What is Scrum Framework?

Scrum is a framework that is designed for delivering software products. It comprises three roles, three artefacts and five events:

Roles:

  1. Product Owner

  2. Development Team

  3. Scrum Master

  1. Artefacts:

    1. Product Backlog

    2. Sprint Backlog

    3. Increment

  2. Events:

    1. Sprint

    2. Sprint planning

    3. Daily Scrum

    4. Sprint Review

    5. Sprint Retrospective

These basic elements provide a structure for managing the decisions, risks, actions and uncertainties that come with building and maintaining a software product. Scrum is deliberately incomplete, in that it goes no further than specifying who is accountable for what, with a basic structure to ask the right questions. Once established, as Scrum team will complete the process by adding the business- and technology-specific processes that make sense for their work. Over time, a mature team will evolve a bespoke process based on the core Scrum framework that is as efficient and effective as their skills and imaginations allow.

Scrum rules

There are a number of mandatory elements and rules that Scrum establishes in order to direct attention to sub-optimal ways of working. These include:

  • Ensuring that the basic elements are in place (roles, events, artefacts).

  • Creating a potentially shippable increment in 30 days or less, with no outstanding testing, integration, documentation or other work.

  • Having a clearly defined product with one single product owner.

  • All of the events have a maximum permitted duration (called a timebox).

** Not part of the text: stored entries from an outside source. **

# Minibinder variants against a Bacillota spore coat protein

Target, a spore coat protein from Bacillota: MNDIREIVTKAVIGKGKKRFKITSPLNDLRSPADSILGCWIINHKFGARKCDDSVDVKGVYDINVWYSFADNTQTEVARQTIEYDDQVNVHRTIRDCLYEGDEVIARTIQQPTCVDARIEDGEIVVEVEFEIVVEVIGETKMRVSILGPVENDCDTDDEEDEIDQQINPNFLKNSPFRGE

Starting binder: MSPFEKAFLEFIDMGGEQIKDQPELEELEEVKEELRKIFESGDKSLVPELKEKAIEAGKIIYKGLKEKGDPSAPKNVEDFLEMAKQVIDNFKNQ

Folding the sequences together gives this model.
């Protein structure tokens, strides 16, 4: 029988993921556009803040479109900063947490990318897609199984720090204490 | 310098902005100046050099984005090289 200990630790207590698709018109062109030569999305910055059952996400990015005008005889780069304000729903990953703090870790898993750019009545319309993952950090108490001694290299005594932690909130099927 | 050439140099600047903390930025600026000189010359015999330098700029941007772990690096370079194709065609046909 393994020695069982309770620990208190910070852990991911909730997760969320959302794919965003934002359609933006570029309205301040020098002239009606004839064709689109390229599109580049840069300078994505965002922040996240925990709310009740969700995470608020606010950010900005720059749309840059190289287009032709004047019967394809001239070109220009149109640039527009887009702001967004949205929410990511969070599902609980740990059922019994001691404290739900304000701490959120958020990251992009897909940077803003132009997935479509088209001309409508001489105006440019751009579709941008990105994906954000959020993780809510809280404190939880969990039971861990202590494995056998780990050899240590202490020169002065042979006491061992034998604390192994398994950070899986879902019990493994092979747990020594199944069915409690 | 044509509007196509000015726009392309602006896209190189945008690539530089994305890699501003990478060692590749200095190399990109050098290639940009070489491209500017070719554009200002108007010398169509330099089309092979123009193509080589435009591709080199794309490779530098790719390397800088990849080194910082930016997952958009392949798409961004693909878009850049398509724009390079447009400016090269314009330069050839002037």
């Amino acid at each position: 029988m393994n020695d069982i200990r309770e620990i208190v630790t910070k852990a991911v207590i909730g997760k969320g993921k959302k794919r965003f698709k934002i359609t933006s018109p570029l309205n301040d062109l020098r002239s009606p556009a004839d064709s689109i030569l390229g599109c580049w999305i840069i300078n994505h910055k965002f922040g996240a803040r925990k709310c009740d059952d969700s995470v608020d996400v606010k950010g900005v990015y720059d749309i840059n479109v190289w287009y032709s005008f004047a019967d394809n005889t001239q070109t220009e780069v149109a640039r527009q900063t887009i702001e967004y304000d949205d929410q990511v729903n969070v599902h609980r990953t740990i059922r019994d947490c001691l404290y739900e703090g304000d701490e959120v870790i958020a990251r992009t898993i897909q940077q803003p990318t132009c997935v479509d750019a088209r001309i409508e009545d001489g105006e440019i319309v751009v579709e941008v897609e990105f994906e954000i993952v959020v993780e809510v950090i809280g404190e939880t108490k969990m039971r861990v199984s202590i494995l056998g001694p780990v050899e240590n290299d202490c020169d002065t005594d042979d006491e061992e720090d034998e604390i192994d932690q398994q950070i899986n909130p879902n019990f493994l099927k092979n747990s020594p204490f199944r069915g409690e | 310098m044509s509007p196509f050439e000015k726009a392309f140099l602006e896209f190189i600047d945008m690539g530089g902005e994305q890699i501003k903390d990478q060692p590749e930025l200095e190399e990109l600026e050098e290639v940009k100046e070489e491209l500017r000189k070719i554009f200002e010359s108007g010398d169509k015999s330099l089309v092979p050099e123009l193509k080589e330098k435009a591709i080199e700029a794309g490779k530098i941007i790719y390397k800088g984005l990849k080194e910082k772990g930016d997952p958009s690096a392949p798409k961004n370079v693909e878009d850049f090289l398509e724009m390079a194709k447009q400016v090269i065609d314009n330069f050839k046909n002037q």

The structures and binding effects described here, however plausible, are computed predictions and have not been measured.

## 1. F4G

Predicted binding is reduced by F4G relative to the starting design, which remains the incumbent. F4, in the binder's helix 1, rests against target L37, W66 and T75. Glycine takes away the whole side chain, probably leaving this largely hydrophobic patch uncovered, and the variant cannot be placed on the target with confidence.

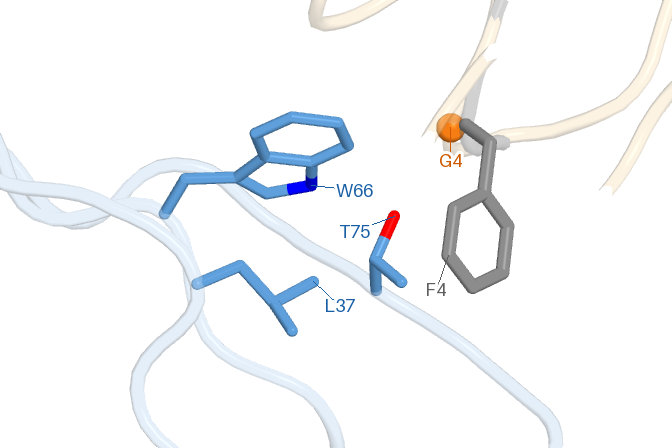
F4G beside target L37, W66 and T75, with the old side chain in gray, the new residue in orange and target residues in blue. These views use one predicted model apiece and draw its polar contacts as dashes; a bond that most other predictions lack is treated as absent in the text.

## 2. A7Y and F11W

The purpose of these rules is to prompt questions of the underlying process, so that improvements to the delivery teams's ability to deliver may be identified. For example, if the team does not have a product owner, then it is useful to question whether anyone is accountable for realising a return on investment for the substantial costs of funding the team each sprint. If a team is unable to deliver a potentially shippable product increment in less than 30 days, it may draw attention to the structure of the codebase or a need to automate testing and deployment. In most cases, figuring out how to adhere to the Scrum rules will improve the underlying business. If not, it may be that you are not doing the type of complex software product development that Scrum was designed for, in which case Kanban would be a useful alternative to consider.